Exercise data section start

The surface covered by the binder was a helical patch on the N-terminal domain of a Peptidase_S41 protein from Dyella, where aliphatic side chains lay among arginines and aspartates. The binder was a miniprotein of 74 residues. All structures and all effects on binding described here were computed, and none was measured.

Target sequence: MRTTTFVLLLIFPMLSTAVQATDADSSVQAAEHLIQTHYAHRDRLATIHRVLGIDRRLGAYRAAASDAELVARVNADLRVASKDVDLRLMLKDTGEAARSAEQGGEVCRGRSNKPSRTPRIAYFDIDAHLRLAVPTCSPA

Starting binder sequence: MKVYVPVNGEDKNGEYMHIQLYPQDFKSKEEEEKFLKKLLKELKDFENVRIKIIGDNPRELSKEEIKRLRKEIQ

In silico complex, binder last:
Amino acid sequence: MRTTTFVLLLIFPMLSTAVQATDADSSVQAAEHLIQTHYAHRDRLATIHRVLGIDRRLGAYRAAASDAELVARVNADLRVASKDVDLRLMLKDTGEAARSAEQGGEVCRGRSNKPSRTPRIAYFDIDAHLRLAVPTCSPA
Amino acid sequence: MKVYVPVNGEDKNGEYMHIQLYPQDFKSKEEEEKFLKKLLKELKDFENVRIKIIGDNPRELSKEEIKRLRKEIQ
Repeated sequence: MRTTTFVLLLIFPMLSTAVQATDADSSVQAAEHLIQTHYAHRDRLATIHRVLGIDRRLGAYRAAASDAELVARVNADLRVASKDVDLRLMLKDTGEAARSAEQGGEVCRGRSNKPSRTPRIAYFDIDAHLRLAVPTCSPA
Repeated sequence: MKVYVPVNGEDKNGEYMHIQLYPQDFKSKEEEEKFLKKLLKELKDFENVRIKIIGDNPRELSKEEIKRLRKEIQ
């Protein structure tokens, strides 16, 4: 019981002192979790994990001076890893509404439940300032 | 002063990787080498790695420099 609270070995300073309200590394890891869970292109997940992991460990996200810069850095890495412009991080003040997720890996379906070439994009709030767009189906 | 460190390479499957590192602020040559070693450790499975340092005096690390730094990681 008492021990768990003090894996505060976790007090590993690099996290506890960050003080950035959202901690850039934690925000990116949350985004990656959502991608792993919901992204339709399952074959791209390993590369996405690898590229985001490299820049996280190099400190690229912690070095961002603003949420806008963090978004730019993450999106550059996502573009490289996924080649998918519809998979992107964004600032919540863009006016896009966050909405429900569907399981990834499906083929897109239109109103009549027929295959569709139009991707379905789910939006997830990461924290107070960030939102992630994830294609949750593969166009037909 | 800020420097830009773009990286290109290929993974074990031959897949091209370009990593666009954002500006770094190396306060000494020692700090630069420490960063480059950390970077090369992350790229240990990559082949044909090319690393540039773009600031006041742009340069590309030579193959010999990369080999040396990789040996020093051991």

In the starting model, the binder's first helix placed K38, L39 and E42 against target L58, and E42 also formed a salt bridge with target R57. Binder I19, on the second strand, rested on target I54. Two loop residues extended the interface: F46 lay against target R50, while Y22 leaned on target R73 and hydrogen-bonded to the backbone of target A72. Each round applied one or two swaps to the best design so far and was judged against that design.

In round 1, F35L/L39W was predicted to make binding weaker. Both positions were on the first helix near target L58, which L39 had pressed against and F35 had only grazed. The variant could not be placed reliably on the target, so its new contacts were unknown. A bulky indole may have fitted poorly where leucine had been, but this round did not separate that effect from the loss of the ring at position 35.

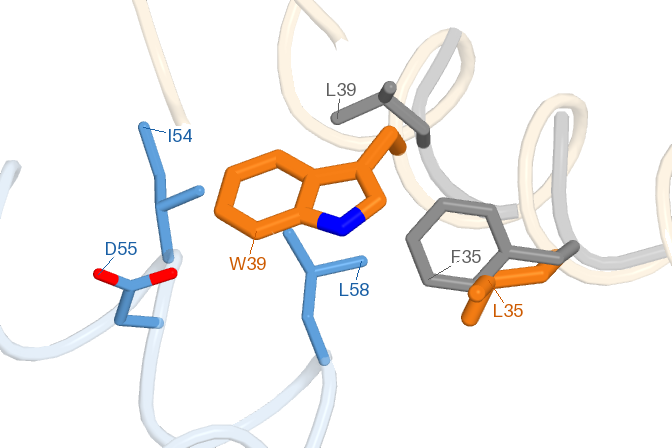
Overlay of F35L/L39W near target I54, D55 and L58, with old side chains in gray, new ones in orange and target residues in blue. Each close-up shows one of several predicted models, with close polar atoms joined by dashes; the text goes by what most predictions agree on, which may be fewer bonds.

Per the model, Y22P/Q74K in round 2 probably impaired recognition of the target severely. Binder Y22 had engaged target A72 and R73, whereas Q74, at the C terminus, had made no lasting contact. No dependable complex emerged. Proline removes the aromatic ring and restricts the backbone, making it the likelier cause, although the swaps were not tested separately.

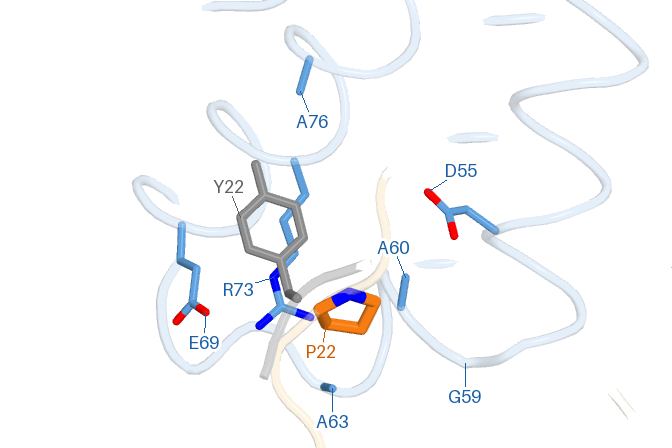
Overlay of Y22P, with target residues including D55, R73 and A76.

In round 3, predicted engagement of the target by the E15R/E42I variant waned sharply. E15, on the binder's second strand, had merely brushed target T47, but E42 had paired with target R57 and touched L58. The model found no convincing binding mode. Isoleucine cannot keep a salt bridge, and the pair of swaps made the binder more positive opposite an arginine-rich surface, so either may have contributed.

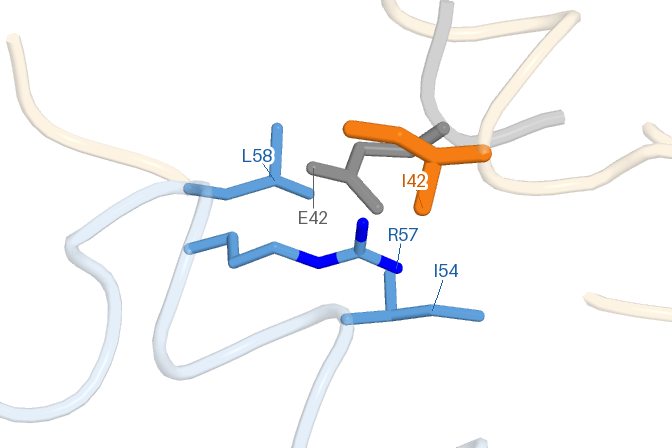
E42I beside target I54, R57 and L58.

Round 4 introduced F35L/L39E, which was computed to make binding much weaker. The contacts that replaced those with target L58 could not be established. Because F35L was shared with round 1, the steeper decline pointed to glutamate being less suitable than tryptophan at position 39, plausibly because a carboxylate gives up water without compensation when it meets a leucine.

Exercise data section end

=== Task objective ===
Copy each line exactly, beginning at the one with "E42I beside target I54, R57 and L58." and stopping after the last line of the entries. Include nothing else.

=== The answer ===
E42I beside target I54, R57 and L58.

Round 4 introduced F35L/L39E, which was computed to make binding much weaker. The contacts that replaced those with target L58 could not be established. Because F35L was shared with round 1, the steeper decline pointed to glutamate being less suitable than tryptophan at position 39, plausibly because a carboxylate gives up water without compensation when it meets a leucine.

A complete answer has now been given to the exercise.